Task inputs:
....

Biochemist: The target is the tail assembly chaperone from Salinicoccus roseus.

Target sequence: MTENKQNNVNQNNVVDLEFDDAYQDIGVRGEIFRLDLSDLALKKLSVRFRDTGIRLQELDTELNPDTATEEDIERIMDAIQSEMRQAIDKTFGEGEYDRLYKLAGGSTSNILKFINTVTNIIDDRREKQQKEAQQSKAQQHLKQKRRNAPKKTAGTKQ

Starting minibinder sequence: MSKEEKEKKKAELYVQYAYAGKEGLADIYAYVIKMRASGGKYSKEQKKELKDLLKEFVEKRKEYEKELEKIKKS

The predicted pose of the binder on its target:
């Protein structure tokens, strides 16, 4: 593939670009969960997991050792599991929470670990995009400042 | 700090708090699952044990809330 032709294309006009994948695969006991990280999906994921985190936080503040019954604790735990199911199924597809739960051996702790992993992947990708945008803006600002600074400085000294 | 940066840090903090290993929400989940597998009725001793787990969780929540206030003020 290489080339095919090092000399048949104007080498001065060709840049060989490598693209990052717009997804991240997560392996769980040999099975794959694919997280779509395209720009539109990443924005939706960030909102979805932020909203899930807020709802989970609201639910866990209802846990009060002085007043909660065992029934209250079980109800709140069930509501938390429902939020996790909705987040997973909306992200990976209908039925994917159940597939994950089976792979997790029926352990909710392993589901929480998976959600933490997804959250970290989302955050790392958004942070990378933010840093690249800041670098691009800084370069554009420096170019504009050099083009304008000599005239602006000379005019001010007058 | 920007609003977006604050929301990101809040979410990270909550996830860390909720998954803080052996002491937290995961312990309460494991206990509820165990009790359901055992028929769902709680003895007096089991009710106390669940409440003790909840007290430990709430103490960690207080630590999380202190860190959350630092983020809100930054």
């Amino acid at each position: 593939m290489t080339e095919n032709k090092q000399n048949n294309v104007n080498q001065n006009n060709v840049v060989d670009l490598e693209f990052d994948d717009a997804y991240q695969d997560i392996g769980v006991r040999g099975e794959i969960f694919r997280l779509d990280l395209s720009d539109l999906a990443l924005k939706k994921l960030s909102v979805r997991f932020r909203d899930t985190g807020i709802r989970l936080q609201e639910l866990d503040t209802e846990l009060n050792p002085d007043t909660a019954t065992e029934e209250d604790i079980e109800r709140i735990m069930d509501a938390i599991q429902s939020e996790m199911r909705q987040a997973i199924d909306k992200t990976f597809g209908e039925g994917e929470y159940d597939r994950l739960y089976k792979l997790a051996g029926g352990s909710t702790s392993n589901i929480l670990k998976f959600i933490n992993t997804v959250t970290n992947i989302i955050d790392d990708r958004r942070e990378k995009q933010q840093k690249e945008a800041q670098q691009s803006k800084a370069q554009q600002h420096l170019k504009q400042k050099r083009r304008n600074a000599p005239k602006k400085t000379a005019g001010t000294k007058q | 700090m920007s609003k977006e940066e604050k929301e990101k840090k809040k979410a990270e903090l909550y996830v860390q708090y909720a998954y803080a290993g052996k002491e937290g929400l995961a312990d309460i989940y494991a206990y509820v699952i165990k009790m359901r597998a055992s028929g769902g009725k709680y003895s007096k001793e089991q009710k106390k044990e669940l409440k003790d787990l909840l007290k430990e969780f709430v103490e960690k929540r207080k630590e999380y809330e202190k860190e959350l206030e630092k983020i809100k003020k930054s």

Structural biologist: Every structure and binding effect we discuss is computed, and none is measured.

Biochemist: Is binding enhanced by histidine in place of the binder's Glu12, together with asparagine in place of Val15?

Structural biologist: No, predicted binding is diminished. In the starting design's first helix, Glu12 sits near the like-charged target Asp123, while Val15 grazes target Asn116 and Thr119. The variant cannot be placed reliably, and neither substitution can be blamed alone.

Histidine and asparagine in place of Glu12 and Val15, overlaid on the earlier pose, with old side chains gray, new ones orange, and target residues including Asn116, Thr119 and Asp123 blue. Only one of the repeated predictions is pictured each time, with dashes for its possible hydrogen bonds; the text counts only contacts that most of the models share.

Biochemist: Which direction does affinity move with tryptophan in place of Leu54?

....

Required work: Please show the lines in the entries above that hold the string "binding".

Task response:
Structural biologist: Every structure and binding effect we discuss is computed, and none is measured.
Biochemist: Is binding enhanced by histidine in place of the binder's Glu12, together with asparagine in place of Val15?
Structural biologist: No, predicted binding is diminished. In the starting design's first helix, Glu12 sits near the like-charged target Asp123, while Val15 grazes target Asn116 and Thr119. The variant cannot be placed reliably, and neither substitution can be blamed alone.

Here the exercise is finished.